— Как знаешь, — пожал плечами Симай. — Твоя вещь, тебе и решать. Только помни, сейчас она рабочая, а кому будет нужна, когда в ней заряд кончится? Ты ж пополнить его не сможешь? Или… сможешь?
— Не смогу. Нет у вас пока устройств для получения тока электрического. И не скоро появятся. Но я его уже выключил, теперь заряд надолго сохранится.
Так, болтая о том о сём, они перешли из леса на луг. Потом тропинка пересекла берёзовую рощу и нырнула в балку, по дну которой бежал неширокий ручей.
— Передохнём, — предложил Симай, останавливаясь и кладя на землю палку с головами оборотней.
— Да я вроде не устал, — удивился Сыскарь.
— Я тоже. Но надо нам с тобой, Андрюха, придумать на первый и все последующие случаи, кто ты такой есть. А то ведь каждому встречному-поперечному рассказывать о том, что ты неведомым колдовством из будущего к нам попал, — это верный путь прямиком в монастырь, где умалишённых держат, а то и в Преображенский приказ, не приведи господи. Оно, конечно, там уже не так сурово, как было при покойнике князе-кесаре Ромодановским Фёдоре Юрьевиче, царствие ему небесное. — Симай широко перекрестился. — Сынок его, Иван Фёдорович, нравом помягче, хоть и тем же приказом заведует. Да только нынче за языком всё одно следить надо — мигом донесут. Найдётся завистник какой, крикнет: «Слово и дело!» — и доказывай потом в застенке, что ты нормальный русский и государю-императору нашему царю-батюшке Петру Алексеевичу верный слуга и подданный.
«Всё-таки говорлив ты, брат, на редкость, — подумал Сыскарь. — Хлебом не корми — дай потрындеть. Словоплёт. Одно только оправдывает — смелый и, видать, и впрямь удачливый. С таким не пропадёшь. Надеюсь». А вслух сказал:
— Да я уже всё придумал. — Он присел, опёрся на руки, напился чистейшей воды из ручья, поднялся. — Эх, жратвы нет, так хоть водички попить. Вкусная у вас тут водичка, ничего не скажешь. В моём Подмосковье такой, считай, уже и не осталось. Загадили всё.

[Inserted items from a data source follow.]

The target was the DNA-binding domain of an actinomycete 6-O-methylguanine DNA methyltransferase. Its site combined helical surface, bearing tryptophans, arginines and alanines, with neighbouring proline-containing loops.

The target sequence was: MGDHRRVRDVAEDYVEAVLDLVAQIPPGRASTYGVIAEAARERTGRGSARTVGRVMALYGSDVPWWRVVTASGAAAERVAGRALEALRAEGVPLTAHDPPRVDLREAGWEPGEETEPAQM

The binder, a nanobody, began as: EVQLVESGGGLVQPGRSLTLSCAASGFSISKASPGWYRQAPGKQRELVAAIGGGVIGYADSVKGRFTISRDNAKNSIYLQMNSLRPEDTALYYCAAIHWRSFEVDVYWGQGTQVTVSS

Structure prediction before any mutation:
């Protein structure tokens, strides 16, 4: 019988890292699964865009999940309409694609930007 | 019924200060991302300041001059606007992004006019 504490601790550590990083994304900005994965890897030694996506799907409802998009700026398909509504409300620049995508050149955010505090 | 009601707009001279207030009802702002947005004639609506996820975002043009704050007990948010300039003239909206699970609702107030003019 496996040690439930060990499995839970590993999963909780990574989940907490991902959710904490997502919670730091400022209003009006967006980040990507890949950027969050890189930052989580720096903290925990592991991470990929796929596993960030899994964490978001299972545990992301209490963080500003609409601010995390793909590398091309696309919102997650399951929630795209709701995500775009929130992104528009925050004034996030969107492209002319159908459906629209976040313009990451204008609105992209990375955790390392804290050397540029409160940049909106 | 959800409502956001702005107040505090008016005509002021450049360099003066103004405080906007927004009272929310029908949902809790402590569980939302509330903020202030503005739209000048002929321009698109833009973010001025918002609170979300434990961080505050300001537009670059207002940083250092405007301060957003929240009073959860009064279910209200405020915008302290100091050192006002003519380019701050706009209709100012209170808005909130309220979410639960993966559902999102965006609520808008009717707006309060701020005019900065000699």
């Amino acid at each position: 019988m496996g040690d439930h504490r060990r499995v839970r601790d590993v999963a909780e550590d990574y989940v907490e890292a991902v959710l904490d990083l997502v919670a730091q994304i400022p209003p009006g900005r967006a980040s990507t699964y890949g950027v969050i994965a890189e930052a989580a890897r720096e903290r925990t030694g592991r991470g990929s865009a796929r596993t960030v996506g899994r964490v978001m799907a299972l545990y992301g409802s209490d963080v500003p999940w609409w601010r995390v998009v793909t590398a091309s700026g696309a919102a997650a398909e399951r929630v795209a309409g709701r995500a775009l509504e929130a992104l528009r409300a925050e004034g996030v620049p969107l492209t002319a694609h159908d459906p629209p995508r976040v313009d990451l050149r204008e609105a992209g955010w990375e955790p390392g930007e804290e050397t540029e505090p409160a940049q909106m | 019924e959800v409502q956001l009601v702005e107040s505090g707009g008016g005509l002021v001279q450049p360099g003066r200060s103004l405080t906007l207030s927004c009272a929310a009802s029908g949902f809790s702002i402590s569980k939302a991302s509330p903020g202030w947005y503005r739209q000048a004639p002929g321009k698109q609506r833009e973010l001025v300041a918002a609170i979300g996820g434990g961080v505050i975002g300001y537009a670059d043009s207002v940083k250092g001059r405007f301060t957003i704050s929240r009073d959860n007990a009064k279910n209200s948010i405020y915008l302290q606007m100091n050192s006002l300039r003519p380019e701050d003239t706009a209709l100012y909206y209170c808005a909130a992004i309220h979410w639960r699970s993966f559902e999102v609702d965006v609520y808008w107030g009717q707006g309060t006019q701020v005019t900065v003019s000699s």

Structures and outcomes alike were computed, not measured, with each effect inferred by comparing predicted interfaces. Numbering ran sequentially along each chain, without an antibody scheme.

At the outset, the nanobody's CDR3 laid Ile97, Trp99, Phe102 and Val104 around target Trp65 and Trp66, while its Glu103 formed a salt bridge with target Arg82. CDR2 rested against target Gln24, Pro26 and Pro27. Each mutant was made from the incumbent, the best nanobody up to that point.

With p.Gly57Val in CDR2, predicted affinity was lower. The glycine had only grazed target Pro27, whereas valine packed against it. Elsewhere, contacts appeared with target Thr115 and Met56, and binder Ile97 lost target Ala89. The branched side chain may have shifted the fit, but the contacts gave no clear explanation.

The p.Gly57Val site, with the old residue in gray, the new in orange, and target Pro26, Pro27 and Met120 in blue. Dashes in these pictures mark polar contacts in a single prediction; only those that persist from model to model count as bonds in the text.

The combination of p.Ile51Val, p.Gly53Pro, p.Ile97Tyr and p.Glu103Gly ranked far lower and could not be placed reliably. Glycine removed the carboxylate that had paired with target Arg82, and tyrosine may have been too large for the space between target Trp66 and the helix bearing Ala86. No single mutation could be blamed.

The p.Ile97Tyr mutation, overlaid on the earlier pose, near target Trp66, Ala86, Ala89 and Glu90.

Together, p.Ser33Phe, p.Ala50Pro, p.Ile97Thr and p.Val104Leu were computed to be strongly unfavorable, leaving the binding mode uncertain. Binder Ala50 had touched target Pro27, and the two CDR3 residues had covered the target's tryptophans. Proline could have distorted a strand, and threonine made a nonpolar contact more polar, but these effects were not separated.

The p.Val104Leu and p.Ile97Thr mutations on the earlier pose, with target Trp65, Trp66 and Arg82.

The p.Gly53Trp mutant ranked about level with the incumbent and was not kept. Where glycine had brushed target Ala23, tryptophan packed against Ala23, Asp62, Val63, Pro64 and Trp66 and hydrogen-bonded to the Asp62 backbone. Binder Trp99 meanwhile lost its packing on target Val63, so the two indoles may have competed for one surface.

— Зачем? — удивился Симай.
— А ты думаешь, чудеса науки и техники, вроде телефона моего, фонарика, пистоля многозарядного или тех же часов на руке, даром даются? За всё, брат Симай, платить надо.
— Оно так. Даром только девки любят. Да и то не всегда.

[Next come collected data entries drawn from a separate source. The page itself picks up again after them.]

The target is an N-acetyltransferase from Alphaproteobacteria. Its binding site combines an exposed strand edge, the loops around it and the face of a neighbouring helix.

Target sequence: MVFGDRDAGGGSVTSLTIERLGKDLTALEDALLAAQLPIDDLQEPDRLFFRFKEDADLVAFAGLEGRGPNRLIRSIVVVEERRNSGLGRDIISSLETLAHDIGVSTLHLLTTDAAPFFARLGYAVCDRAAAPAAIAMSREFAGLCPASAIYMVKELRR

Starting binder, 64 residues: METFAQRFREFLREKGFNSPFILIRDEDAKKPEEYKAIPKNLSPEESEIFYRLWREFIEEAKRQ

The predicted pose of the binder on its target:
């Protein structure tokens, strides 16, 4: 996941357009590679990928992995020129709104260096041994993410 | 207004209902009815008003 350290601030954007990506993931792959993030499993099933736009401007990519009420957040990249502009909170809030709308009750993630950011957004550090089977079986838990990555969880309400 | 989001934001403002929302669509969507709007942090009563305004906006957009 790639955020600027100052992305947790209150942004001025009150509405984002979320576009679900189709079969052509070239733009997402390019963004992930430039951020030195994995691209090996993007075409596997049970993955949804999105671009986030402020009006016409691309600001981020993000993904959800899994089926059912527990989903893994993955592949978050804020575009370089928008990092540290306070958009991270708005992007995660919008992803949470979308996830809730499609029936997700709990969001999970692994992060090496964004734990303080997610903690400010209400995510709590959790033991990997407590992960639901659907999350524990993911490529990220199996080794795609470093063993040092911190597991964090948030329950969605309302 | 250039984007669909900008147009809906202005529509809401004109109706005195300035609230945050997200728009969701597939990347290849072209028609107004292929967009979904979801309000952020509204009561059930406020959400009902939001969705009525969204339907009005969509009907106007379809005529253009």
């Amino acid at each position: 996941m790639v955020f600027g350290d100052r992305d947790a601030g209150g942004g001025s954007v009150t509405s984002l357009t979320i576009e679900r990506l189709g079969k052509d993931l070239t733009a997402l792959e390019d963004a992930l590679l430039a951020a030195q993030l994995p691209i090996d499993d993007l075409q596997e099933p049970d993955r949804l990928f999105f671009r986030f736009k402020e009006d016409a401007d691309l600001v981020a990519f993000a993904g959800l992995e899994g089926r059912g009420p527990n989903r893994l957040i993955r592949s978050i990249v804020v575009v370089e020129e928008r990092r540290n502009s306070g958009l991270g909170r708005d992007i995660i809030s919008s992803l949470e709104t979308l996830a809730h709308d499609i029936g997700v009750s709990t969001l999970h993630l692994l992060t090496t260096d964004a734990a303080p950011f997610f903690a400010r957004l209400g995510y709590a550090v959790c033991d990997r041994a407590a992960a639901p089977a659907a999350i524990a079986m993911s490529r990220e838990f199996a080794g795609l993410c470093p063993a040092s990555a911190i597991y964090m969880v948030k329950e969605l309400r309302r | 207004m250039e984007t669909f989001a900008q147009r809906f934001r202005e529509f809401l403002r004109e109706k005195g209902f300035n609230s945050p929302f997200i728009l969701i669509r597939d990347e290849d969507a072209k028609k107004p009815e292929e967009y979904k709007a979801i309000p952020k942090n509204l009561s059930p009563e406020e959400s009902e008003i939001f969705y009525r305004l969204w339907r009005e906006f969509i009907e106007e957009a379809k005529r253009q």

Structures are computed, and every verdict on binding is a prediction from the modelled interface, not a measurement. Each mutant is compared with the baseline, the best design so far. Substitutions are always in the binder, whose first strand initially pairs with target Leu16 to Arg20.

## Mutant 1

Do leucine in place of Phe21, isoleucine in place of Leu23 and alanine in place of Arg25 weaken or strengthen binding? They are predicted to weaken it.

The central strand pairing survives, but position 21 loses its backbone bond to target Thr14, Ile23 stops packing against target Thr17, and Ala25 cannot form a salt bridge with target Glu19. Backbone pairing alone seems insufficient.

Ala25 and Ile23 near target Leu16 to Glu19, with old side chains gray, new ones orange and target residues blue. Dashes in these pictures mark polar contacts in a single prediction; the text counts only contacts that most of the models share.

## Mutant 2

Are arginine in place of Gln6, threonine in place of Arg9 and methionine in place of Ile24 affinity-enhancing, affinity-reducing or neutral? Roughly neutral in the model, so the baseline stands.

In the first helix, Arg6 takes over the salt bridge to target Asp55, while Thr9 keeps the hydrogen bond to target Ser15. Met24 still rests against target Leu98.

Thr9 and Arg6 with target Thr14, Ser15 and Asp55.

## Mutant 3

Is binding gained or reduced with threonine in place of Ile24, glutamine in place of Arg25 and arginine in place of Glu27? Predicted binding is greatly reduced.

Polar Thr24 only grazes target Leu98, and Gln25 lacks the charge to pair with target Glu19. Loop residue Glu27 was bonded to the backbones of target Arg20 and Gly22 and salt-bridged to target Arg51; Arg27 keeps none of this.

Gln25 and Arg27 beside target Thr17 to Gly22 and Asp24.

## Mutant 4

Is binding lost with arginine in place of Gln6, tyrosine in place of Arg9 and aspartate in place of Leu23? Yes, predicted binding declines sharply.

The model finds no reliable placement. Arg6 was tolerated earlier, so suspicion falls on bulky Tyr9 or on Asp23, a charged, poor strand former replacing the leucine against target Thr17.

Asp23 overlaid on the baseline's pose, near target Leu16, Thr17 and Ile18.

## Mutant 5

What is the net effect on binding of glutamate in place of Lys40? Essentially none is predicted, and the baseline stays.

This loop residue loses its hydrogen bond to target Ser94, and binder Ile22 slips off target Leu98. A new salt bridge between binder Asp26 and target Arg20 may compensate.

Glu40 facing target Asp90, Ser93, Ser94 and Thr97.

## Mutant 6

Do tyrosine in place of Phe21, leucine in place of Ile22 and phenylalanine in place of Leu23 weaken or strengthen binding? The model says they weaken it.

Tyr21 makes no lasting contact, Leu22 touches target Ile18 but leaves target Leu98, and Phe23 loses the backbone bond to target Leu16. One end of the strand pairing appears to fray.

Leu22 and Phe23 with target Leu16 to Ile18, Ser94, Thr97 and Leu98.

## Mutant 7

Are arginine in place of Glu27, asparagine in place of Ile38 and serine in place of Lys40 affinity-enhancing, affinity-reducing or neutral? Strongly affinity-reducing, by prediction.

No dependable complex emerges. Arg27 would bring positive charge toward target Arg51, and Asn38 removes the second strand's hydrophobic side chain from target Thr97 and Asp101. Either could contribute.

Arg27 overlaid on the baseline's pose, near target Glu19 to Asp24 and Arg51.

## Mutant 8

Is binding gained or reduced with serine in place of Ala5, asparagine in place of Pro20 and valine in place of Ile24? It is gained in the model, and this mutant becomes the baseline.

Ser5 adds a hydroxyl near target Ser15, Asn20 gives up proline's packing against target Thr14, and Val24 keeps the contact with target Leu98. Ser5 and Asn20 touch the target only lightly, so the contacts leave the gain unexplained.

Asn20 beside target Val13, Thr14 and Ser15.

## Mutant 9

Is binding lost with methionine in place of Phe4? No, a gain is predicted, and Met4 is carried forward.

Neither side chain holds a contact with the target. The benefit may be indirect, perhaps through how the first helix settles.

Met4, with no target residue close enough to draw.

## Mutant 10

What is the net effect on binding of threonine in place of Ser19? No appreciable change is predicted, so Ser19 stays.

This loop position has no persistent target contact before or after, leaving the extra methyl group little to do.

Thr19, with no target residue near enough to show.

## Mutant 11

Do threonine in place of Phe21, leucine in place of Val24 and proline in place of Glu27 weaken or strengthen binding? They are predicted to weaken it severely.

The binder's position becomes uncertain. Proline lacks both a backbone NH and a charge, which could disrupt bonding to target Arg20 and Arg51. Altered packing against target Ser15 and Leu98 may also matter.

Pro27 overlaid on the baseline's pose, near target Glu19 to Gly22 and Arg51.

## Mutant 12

— Ох, не всегда! — засмеялся Сыскарь.
— Так что ты придумал?
Сыскарь объяснил. По его легенде выходило, что ещё в отрочестве увёз его отец — донской казак, которому на месте не сиделось, — за океан, в Америку, в английские колонии. Там и погиб батя в лихой сече с индейцами. Андрей же Владимирович Сыскарёв вырос, возмужал и решил навестить родину. Обратный путь вышел долгим и трудным — сначала через океан во французский порт Марсель, потом на перекладных через всю Европу. Но — добрался. Теперь, вот, путешествую по России-матушке, дело себе присматриваю.
— И что же ты умеешь, к примеру, делать, Андрей свет Владимирович? — прищурившись, осведомился цыган-охотник со знакомыми Сыскарю дознавательскими нотками в голосе.
— Преступников ловить, например, дела уголовные воровские расследовать.
— Ого, умение редкое, — Симай изменил тон. — И впрямь, что ль, умеешь?
— Такая у меня работа. Была.
— Ну, значит, и нечисть сможешь ловить. Я давно о помощнике думал, трудно одному, а тут ты. Видать, судьба. Ладно, так и будем говорить, ежели что. Из Америки, мол, вернулся.
— А одёжку такую, как на мне, тамошние индейцы носят, — добавил Сыскарь и подумал, что не зря подобрал себе когда-то модную летнюю куртку не на молнии, а на пуговицах. Как чувствовал. И джинсы тоже на пуговицах. Хотя трудно сказать заранее, что проще объяснить — наличие в штанах ширинки или такого устройства как «молния». — Часы же с руки сниму и спрячу от греха подальше. — Он тут же так и сделал. — Ни к чему лишнее внимание привлекать.